--- Study material Enclosed Below ---
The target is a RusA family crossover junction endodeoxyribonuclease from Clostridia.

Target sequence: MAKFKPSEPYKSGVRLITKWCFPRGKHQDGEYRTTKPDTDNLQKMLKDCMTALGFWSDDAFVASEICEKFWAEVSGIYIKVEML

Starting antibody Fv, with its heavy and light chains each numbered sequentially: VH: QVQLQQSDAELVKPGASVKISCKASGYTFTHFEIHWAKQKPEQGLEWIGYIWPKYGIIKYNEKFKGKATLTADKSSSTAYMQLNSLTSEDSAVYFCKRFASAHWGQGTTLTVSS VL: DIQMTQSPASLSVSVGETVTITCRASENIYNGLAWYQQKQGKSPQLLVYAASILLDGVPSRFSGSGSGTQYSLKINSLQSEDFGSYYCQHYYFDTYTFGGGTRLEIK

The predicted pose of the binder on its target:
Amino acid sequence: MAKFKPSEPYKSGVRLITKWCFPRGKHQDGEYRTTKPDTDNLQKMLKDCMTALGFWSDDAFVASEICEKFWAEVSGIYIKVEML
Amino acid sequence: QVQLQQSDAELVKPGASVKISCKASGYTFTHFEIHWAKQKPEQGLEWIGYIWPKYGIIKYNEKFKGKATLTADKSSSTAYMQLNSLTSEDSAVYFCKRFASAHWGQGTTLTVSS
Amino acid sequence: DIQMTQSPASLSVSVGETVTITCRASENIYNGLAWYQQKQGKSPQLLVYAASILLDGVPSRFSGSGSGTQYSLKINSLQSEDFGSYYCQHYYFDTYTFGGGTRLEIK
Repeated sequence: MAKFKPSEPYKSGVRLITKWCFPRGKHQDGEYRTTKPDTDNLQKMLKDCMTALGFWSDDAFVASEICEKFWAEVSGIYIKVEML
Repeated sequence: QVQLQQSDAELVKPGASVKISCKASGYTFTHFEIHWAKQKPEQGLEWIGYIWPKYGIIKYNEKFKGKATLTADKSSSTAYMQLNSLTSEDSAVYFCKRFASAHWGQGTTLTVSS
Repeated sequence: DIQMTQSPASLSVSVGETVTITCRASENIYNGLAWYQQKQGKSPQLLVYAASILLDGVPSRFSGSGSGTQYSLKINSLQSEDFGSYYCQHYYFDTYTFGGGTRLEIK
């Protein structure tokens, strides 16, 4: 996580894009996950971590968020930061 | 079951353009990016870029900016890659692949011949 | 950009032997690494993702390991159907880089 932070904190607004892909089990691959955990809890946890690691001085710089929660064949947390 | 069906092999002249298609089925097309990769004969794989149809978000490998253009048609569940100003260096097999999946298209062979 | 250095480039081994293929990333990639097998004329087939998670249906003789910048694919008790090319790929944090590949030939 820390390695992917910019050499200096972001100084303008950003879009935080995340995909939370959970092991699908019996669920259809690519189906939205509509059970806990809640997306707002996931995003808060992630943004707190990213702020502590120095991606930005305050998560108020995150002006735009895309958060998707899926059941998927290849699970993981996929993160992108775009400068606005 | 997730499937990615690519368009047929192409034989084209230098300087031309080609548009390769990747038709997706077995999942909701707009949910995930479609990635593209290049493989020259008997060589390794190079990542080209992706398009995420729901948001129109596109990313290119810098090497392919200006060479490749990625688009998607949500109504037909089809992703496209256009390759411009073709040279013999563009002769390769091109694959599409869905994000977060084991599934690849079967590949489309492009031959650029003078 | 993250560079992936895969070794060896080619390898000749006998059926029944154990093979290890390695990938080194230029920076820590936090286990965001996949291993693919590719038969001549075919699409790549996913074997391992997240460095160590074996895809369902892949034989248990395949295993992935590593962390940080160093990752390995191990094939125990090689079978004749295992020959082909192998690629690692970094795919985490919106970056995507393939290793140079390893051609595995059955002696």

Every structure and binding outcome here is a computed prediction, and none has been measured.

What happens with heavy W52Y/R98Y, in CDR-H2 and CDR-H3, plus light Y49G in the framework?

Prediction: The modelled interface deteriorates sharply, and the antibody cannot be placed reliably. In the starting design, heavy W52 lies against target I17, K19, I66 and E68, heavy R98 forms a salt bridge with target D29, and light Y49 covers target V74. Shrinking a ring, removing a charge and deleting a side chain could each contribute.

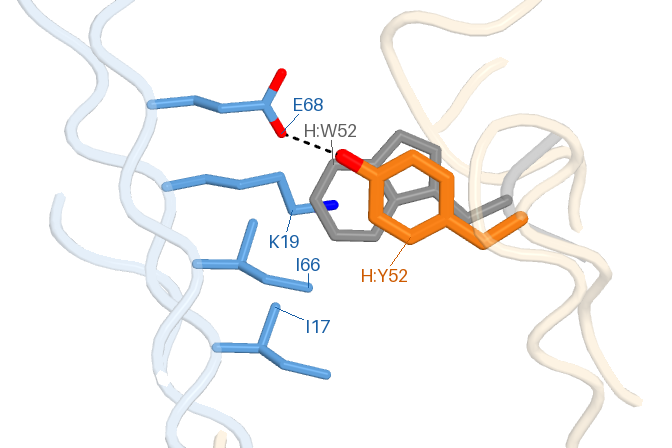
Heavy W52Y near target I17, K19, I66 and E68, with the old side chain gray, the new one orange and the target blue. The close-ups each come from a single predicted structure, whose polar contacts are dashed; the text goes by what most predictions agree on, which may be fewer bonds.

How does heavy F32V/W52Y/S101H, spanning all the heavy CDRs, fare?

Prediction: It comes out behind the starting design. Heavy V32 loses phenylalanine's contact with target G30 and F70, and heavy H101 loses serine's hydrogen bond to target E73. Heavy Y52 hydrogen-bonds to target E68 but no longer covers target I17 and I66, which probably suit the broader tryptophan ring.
--- End of Enclosed Study material ---
Assignment:
The word "Repeated" is the filter: copy every line of the listing above that contains it.

Answer to this task:
Repeated sequence: MAKFKPSEPYKSGVRLITKWCFPRGKHQDGEYRTTKPDTDNLQKMLKDCMTALGFWSDDAFVASEICEKFWAEVSGIYIKVEML
Repeated sequence: QVQLQQSDAELVKPGASVKISCKASGYTFTHFEIHWAKQKPEQGLEWIGYIWPKYGIIKYNEKFKGKATLTADKSSSTAYMQLNSLTSEDSAVYFCKRFASAHWGQGTTLTVSS
Repeated sequence: DIQMTQSPASLSVSVGETVTITCRASENIYNGLAWYQQKQGKSPQLLVYAASILLDGVPSRFSGSGSGTQYSLKINSLQSEDFGSYYCQHYYFDTYTFGGGTRLEIK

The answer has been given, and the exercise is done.